Die Amerikaner sind derzeit besorgt, aber sie sind nicht hysterisch. Was sicher mit der Berichterstattung in den Medien zu tun hat, die im Gegensatz zu Hollywood nicht ständig neue Desaster-Fantasien entwickeln, sondern fehlerfrei und exakt über Biowaffen berichten. Fast schon zu exakt. Das sonst übliche Wirrwarr von sich widersprechenden Experten blieb weitgehend aus. Stattdessen reden immer die gleichen Leute. Das macht skeptisch. Nun kenne ich viele Experten der Seuchenbekämpfung - herausragende Wissenschaftler in der Armee wie in zivilen Instituten - keiner von ihnen wurde nach den jüngsten Anthrax-Anschlägen öffentlich gefragt. Es scheint auch, als habe das FBI den "Centers for Disease Control and Prevention" eine Art Maulkorb verpasst - die Informationen über Anthrax gelangen nur gefiltert an die Öffentlichkeit. Was verständlich ist, weil das FBI die Anthrax-Anschläge als Kriminalfälle betrachtet.

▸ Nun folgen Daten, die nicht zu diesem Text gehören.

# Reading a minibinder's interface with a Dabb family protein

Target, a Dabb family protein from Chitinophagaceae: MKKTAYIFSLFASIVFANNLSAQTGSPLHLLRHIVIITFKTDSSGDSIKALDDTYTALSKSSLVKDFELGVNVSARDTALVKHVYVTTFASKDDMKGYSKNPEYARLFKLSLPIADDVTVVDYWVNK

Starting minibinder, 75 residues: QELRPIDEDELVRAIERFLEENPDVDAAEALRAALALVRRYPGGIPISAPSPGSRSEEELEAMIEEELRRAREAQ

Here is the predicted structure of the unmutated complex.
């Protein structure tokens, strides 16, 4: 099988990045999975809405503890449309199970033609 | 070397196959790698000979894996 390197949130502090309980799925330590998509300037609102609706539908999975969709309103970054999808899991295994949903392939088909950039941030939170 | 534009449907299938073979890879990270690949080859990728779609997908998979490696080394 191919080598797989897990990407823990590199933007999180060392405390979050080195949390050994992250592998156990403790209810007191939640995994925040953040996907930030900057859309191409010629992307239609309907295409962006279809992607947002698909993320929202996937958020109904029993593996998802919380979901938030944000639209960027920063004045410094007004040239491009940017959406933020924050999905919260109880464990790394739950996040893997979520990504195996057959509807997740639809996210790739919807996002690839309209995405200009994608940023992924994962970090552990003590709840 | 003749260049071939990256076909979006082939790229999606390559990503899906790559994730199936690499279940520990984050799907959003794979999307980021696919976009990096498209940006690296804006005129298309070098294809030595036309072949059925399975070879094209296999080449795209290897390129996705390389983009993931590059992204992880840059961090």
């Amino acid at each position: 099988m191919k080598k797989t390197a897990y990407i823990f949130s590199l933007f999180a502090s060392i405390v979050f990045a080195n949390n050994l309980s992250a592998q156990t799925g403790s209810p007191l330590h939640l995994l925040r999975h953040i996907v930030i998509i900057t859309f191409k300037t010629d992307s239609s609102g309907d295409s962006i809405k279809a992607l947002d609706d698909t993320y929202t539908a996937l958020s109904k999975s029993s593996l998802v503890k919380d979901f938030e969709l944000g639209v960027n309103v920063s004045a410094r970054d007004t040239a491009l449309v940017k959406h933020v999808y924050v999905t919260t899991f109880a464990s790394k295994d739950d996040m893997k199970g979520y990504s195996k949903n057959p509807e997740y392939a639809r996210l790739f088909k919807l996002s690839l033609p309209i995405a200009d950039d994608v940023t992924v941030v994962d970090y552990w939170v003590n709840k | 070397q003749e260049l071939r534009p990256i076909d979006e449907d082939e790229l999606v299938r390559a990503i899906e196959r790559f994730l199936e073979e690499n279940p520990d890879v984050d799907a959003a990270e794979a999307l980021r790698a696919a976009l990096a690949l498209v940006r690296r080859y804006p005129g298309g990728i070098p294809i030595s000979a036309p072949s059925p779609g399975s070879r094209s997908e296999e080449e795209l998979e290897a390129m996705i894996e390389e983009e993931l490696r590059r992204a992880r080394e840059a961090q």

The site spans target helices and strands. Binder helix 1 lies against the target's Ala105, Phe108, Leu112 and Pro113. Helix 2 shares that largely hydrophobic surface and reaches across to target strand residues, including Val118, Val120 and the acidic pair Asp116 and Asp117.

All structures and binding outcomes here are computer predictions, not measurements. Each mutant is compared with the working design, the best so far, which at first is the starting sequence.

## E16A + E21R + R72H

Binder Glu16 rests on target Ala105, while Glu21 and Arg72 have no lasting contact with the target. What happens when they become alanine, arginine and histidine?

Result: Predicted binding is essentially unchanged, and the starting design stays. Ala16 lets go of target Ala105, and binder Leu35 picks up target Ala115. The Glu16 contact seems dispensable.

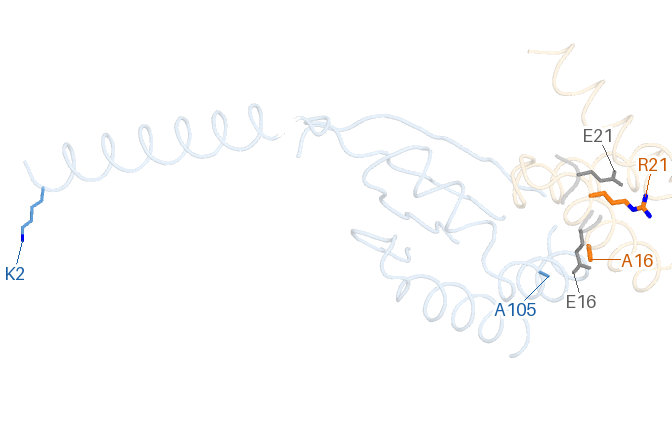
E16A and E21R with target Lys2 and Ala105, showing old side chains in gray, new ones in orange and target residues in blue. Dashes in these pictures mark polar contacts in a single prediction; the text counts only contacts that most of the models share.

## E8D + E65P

Dichtung und Wahrheit - ein weites Feld. Wer unabhängige Analysen von Experten will, ist derzeit mit der Internet-Seite "<http://www.promedmail.org>www.promedmail.org" besser bedient. In diesem virtuellen Expertengremium tauschen sich regelmäßig mehr als 20000 Ärzte und Wissenschaftler aus. Es ist ein Depot für objektive Informationen, die nicht von regierungsnahen Einrichtungen verdreht werden können. Eine unabhängige Organisation wie "Promed-Mail" wird keine politische Propaganda machen und ist daher von größerer Bedeutung als beispielsweise Hollywood-Autoren, die Geheimdienstler beraten. Diese Unabhängigkeit hat freilich ihren Preis. Seit seiner Gründung vor sieben Jahren stand "Promed-Mail" mehrmals vor dem finanziellen Ruin, da es staatliche Zuschüsse prinzipiell ablehnt. Vor zwei Jahren hatte es einen Etat von 200000 Dollar - der ausschließlich durch Spenden von Privatleuten und nichtstaatlichen Organisationen zustande kam. Inzwischen haben sich die Betreiber mit der Harvard-Universität zusammengetan. Auch ich habe es mit Einnahmen meines Romans Die elfte Plage unterstützt. Um Werbung für diese Organisation zu machen, habe ich damals einen ihrer Mitarbeiter als Vorlage für meinen Roman benutzt. Jack Woodell von "Promed-Mail" wird in meinem Buch zu Jack Bryne, der den Verrückten jagt.
Ich habe schon vor dem 11. September mit der Fortsetzung zu der Elften Plage begonnen und jetzt noch mal vieles über den Haufen geworfen. Diesmal hat die Realität die Fiktion eingeholt. Ich will den Anschlag auf das World Trade Center und auch die realen Anthrax-Fälle einarbeiten. Ein seltsames Gefühl, wenn die Fiktion von der Realität eingeholt wird.
John S. Marr studierte in Harvard und war lange Jahre Direktor und erster Epidemiologe des Gesundheitsamtes in New York. Er hat zwei Thriller, Der schwarze Tod und Die elfte Plage (Econ), sowie zahlreiche Sachbücher und Forschungsberichte geschrieben. Er hat sich vor allem um den internationalen Austausch von Informationen zum Thema Epidemiologie bemüht. Marr lebt heute mit seiner Familie in Connecticut.